Mayor of Albany, Georgia
- In office January 2, 1974 – September 19, 1986
- Preceded by: Motie Wiggins
- Succeeded by: Wm. Larry Bays

Personal details
- Born: James Harrison Gray May 17, 1916 Westfield, Massachusetts, U.S.
- Died: September 19, 1986 (aged 70) Boston, Massachusetts, U.S.
- Party: Democratic
- Spouse: Cleair Ranger
- Children: 3
- Alma mater: Dartmouth College University of Heidelberg

= James H. Gray Sr. =

American politician

James Harrison Gray Sr. (May 17, 1916 – September 19, 1986) was a Georgia politician and Democratic chairman. He was the founder of Gray Communications Systems, Inc., the editor and publisher of The Albany Herald and the mayor of Albany, Georgia.

== Early life ==
Gray was born in Westfield, Massachusetts. He graduated from Dartmouth College and also studied at the University of Heidelberg.

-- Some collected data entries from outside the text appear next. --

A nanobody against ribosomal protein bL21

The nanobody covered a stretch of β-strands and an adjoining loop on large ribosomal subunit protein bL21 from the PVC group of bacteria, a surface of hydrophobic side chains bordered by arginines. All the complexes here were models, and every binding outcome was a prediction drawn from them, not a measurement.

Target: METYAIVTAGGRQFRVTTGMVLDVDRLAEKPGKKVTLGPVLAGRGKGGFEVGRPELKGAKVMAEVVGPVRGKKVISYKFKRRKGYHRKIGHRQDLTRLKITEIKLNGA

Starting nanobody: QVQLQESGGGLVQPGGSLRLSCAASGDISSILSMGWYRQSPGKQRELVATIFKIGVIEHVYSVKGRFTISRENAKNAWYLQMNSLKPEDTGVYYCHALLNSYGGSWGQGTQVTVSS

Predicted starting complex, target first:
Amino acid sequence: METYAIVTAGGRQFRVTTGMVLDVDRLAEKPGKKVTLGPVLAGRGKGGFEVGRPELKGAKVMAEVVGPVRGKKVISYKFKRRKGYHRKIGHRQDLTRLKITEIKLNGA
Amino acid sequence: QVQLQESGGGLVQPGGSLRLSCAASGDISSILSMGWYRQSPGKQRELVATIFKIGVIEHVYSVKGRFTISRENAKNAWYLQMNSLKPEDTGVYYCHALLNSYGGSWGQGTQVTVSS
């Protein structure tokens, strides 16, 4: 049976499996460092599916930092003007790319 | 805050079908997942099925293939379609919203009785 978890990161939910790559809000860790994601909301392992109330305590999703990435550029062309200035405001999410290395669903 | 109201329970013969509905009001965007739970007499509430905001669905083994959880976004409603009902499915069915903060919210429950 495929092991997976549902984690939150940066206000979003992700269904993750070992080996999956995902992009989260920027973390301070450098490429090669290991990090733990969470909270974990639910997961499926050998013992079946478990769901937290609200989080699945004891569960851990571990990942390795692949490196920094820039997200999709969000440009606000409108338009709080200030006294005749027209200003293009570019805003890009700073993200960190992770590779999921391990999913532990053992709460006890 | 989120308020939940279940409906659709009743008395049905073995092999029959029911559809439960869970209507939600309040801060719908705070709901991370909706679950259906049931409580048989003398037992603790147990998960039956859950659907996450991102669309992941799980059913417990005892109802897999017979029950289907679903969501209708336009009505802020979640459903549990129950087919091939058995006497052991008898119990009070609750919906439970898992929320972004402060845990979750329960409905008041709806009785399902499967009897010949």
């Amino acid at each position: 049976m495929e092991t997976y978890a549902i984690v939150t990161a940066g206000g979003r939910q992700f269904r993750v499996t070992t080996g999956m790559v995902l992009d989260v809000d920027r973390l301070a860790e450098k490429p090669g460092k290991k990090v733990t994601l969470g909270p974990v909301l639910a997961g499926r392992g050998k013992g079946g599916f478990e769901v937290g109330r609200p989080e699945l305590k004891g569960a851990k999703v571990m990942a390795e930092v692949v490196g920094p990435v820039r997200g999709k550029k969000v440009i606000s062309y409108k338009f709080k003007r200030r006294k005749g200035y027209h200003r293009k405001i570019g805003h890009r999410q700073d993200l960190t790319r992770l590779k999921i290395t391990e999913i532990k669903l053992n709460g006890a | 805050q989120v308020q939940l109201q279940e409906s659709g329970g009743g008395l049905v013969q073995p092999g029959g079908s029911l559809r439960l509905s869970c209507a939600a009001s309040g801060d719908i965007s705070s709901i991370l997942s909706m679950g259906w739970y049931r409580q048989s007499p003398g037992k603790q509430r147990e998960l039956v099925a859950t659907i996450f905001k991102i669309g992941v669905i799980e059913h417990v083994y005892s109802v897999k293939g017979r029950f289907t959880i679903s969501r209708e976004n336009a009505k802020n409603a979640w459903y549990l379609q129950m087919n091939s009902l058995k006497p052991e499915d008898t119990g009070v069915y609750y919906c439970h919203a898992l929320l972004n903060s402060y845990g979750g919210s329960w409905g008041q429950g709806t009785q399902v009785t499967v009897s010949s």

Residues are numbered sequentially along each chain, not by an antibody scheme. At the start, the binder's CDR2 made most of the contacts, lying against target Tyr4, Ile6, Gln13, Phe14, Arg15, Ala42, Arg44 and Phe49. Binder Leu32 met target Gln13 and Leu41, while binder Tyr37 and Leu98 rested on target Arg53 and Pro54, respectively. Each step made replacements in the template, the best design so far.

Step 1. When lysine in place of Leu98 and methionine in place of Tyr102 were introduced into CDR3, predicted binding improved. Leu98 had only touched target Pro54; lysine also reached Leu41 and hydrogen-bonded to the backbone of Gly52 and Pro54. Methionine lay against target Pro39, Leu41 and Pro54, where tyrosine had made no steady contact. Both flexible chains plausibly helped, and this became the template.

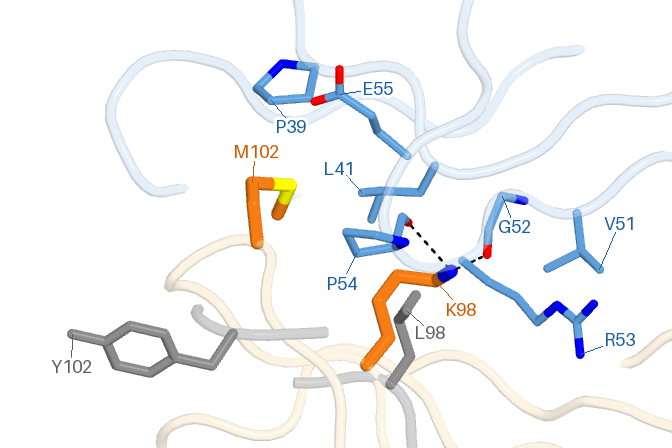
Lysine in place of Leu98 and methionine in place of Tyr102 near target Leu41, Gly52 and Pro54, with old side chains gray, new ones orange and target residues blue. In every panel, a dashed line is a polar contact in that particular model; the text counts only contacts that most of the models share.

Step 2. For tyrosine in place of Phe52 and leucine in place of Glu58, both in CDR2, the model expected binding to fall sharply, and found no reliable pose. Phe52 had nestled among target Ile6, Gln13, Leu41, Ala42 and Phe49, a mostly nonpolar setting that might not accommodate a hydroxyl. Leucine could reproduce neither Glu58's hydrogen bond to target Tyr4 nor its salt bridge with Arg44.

He was a member of the United States Army and trained at Fort Benning near Columbus, Georgia in World War II before moving to Albany, Georgia in 1946.

== Businessman and politician ==
In 1946, Gray founded Gray Communications Systems, Inc., and became editor and publisher of The Albany Herald, an evening and Sunday paper he purchased in Albany, Georgia. In 1954, Gray launched WALB-TV, one of the oldest television stations in the state outside Atlanta.

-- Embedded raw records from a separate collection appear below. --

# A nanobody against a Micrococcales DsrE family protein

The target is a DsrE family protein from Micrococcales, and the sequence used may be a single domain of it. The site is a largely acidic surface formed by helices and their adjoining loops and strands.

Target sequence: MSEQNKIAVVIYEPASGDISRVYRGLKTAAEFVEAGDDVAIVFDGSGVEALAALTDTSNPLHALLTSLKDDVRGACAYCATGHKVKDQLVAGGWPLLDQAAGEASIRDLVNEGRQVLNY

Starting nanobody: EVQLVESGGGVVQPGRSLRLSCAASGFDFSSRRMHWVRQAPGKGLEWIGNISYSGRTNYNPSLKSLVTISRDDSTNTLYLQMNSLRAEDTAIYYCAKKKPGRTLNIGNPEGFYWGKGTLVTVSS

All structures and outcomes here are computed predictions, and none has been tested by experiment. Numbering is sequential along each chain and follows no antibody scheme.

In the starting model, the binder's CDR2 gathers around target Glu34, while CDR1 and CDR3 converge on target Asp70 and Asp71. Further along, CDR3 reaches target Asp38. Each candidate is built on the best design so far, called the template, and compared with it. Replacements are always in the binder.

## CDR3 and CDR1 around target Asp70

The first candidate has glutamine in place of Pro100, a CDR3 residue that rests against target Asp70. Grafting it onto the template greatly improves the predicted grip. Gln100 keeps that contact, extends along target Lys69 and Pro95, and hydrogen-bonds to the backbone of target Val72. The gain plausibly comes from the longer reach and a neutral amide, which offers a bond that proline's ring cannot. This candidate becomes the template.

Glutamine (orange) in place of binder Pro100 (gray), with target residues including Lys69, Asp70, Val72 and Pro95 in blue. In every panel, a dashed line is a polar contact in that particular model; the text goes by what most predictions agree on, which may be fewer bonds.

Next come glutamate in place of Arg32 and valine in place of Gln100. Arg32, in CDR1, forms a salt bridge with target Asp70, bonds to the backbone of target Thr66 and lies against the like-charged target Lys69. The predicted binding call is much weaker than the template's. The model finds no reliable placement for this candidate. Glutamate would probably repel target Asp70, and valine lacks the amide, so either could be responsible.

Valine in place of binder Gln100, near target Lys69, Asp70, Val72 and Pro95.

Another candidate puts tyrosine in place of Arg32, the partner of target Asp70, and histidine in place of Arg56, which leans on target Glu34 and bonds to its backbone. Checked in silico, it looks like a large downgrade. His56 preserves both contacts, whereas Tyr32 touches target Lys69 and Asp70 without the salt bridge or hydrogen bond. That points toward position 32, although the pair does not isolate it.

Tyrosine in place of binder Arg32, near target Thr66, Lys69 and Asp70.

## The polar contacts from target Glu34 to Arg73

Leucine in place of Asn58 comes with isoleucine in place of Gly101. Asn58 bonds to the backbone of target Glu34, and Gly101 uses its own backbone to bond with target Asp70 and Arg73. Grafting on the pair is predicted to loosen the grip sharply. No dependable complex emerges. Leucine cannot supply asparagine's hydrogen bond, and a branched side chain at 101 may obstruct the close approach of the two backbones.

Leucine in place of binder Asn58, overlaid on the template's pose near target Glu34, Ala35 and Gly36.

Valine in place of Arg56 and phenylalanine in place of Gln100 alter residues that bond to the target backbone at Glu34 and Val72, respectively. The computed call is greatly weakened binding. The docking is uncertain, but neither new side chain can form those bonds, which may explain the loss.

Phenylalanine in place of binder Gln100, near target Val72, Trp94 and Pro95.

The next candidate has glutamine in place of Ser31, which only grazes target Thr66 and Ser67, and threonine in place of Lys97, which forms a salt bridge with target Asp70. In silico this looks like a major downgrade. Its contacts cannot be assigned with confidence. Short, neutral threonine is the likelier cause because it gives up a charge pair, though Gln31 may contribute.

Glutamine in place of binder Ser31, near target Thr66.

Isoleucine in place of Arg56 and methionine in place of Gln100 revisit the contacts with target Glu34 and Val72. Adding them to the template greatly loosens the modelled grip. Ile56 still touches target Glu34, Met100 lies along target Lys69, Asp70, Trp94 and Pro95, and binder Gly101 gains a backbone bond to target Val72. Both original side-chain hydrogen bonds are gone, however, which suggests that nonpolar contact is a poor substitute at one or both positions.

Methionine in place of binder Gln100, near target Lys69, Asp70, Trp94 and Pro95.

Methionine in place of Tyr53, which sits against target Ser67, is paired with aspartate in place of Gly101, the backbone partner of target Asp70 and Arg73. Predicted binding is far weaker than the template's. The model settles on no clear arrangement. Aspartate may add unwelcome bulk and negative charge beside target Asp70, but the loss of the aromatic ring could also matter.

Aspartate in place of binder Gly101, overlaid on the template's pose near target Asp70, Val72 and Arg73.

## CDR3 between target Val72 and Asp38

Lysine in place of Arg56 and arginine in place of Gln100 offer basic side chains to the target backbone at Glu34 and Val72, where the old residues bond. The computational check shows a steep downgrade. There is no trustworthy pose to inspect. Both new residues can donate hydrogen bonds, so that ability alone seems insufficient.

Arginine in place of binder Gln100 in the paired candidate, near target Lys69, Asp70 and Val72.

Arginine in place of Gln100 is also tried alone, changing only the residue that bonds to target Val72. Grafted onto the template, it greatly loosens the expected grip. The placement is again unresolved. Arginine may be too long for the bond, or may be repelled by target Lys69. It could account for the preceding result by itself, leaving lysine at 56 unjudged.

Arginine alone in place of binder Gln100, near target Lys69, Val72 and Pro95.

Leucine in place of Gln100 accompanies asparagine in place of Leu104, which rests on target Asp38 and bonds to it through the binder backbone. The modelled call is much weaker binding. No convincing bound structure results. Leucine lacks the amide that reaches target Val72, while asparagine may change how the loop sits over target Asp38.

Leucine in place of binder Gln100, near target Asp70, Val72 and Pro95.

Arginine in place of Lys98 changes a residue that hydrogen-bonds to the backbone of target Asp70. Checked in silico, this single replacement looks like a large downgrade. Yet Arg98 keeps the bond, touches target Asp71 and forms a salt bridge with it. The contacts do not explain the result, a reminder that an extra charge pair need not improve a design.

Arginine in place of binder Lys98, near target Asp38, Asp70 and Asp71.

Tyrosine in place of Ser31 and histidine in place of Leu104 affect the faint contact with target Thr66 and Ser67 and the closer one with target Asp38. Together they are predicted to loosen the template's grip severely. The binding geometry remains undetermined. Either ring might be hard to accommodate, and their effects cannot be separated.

In 1960, Gray was named state chairman for the Democratic Party of Georgia. During the 1960 Democratic National Convention, Gray led a movement to replace Lyndon B. Johnson as the Democratic Vice President nominee. He also read the Segregationists' Minority Report in opposition to a proposed civil rights platform.

When asked to participate in a televised debate with Martin Luther King regarding sit-in demonstrations, James Gray refused asserting that King had "openly defied Georgia laws." He further opposed the Albany Movement led by King by purchasing a public swimming pool in order to prevent its use by African Americans.

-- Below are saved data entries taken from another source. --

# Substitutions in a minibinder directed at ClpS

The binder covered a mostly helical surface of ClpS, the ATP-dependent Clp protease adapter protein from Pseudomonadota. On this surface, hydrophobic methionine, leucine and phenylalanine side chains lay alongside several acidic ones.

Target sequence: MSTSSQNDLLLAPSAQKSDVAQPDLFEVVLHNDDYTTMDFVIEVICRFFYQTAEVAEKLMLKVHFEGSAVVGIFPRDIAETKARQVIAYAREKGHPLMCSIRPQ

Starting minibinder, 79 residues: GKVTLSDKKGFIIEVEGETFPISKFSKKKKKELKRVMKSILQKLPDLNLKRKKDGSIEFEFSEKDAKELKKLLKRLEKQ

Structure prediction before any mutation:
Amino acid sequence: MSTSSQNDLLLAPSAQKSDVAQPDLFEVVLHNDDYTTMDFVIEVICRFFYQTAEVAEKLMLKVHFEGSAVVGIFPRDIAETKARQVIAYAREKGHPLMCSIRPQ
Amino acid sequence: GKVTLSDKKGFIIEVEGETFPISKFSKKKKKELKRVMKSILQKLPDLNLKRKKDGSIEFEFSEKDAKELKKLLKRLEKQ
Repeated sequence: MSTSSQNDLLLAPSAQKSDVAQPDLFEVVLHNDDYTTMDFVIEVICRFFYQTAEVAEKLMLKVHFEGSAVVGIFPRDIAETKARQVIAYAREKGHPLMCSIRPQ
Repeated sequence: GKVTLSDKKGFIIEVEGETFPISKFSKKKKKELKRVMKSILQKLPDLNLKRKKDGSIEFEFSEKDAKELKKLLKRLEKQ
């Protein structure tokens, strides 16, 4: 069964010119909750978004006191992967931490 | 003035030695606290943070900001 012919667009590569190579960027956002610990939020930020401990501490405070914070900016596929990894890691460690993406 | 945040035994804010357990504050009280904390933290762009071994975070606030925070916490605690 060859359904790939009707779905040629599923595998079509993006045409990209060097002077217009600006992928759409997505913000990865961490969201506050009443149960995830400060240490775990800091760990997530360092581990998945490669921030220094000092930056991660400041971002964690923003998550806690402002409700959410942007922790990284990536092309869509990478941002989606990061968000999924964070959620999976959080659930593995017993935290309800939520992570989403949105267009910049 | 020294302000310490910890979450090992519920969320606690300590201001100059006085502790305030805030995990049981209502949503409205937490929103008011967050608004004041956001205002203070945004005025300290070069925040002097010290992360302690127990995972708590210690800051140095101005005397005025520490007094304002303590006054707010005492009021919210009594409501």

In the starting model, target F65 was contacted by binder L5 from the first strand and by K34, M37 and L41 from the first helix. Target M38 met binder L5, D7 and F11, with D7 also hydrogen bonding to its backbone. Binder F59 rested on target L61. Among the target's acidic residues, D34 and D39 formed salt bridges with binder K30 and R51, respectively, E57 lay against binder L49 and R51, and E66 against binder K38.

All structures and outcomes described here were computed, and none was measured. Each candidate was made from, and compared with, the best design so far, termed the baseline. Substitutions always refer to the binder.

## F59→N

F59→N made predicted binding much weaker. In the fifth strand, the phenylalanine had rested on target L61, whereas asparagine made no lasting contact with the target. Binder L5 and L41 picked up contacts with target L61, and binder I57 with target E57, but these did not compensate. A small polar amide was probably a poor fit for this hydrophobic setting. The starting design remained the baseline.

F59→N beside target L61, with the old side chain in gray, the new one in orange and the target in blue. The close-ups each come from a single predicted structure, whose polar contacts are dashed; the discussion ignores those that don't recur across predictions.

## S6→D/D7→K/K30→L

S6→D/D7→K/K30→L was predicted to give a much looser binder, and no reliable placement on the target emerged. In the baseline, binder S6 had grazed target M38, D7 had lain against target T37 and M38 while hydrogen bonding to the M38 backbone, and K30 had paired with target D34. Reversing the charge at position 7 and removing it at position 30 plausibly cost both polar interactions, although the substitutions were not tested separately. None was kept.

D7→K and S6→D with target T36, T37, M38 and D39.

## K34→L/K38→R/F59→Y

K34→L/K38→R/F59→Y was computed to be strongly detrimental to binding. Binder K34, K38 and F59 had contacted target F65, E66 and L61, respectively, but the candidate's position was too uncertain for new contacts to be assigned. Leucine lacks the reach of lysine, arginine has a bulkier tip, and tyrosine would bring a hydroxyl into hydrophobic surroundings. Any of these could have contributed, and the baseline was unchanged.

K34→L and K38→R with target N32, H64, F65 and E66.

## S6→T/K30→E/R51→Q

Gray became a Democratic candidate for governor in Georgia in 1966. He came in fourth place in the five-person Democratic primary race behind former governor Ellis Arnall, state senator Jimmy Carter, and fellow segregationist and the eventual winner Lester Maddox. Gray finished ahead of former Lieutenant Governor Garland T. Byrd. Governor Maddox nominated Gray to another term as state Democratic party chairman.

Gray ran for and was elected Mayor of Albany, Georgia in 1973. During his tenure, improvements to every aspect of city services were realized. Shopping complexes and large industries came to town as Albany became the centerpiece of South Georgia and adopted the nickname "The Good Life City". With the opening of the Albany Mall in 1976, long-established firms closed their downtown stores. Gray led an effort to revitalize the downtown area by constructing the 10,240-seat Albany Civic Center, the second largest arena in the state at the time, and by razing an entire city block in the heart of downtown with plans to rebuild it.

== Death ==
Gray died of a heart attack on September 19, 1986, at the New England Medical Center in Boston, Massachusetts.